— Полнейшая чепуха, — хмыкнул Бэрк. — Смерть приносит успокоение.
— Кому угодно, только не мне.
— Ну, и кроме того, ты как бы продолжишь жить в своих детях.
— Э, брось. Дети мои — это уже не я.
— И слава богу. Одной такой на белом свете предостаточно.
— Нет, Бэрк, ты только вдумайся! Перестать существовать — навсегда. Это же…
— О, ради всего святого! Лучше приходи на чаепитие через неделю; глядишь, священники наши тебя и успокоят. — Бэрк грохнул стаканом о стойку. — Давай-ка еще.
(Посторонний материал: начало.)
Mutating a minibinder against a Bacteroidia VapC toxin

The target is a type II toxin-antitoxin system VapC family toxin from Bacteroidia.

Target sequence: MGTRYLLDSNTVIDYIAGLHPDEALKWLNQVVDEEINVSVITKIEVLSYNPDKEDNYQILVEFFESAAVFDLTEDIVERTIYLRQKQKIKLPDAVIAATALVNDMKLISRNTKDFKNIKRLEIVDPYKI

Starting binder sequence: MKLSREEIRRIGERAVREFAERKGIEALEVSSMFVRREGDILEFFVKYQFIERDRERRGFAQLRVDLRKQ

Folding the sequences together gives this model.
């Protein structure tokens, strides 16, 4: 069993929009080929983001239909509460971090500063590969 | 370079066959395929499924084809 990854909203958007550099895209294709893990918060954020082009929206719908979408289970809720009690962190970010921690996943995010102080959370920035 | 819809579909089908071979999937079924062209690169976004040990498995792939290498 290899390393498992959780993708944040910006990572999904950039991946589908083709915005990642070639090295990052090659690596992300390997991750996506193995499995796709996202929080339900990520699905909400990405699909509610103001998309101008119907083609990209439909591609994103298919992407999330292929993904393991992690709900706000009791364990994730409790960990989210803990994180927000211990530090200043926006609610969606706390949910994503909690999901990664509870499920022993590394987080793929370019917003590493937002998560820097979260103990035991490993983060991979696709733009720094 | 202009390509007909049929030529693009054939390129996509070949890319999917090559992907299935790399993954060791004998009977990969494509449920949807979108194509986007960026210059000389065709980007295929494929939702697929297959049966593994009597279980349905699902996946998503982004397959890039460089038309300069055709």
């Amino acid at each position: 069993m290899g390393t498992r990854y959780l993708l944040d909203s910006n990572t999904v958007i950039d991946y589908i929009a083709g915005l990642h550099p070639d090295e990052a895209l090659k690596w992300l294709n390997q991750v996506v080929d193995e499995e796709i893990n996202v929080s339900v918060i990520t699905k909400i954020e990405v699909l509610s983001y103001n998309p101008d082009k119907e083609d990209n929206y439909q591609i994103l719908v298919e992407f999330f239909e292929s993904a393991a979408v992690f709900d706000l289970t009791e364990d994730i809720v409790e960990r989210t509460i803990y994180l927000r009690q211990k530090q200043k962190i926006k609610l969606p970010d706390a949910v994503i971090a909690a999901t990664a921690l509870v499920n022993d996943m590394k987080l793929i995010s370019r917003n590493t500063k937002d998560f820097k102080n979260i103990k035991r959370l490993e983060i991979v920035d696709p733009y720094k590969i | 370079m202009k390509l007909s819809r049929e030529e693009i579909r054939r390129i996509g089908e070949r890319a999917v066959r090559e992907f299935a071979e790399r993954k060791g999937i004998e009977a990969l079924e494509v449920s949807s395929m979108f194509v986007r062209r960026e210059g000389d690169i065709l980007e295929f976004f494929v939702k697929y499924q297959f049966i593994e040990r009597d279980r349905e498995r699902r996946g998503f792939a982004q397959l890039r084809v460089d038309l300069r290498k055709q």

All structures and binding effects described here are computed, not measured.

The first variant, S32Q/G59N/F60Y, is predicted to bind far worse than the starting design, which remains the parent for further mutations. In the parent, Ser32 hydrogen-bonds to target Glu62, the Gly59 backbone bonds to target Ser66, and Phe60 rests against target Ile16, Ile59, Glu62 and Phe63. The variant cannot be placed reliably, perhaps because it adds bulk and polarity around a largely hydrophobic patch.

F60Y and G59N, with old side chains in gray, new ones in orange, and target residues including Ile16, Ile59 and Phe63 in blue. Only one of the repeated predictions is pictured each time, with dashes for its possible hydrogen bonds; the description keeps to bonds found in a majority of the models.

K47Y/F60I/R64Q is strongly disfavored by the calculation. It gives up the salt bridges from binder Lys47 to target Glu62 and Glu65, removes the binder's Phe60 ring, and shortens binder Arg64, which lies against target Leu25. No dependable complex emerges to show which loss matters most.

— Ты знаешь, а я ведь думала, они не пьют.
— Ну и дура.
Опасный огонек зажегся в его глазах. Что это он — подходит к своей черте? Или она попала случайно на болевую точку?
— А они исповедуются?
— Мне-то откуда об этом знать?! — взревел Бэрк.
— Разве ты не учился на…
— Где мой джин, я тебя спрашиваю?
— А кофе не хочешь?
— Хватит болтать, в конце концов. Мне выпить нужно.
— Выпей кофе.
— Ну пожалуйста: чуть-чуть еще вдогонку — и я ухожу.
— “Линкольн Хайвэй”?
— Гадость. Не пью такого. Ну наливай же наконец.
Бэрк подпихнул ей стакан, и она плеснула туда джину.
— Не знаю, может быть, действительно пригласить кого-нибудь из них к себе? — задумчиво проговорила Крис.
— Кого?
— Ну, не знаю, — она пожала плечами, — из этих священников — только кого-нибудь поважней.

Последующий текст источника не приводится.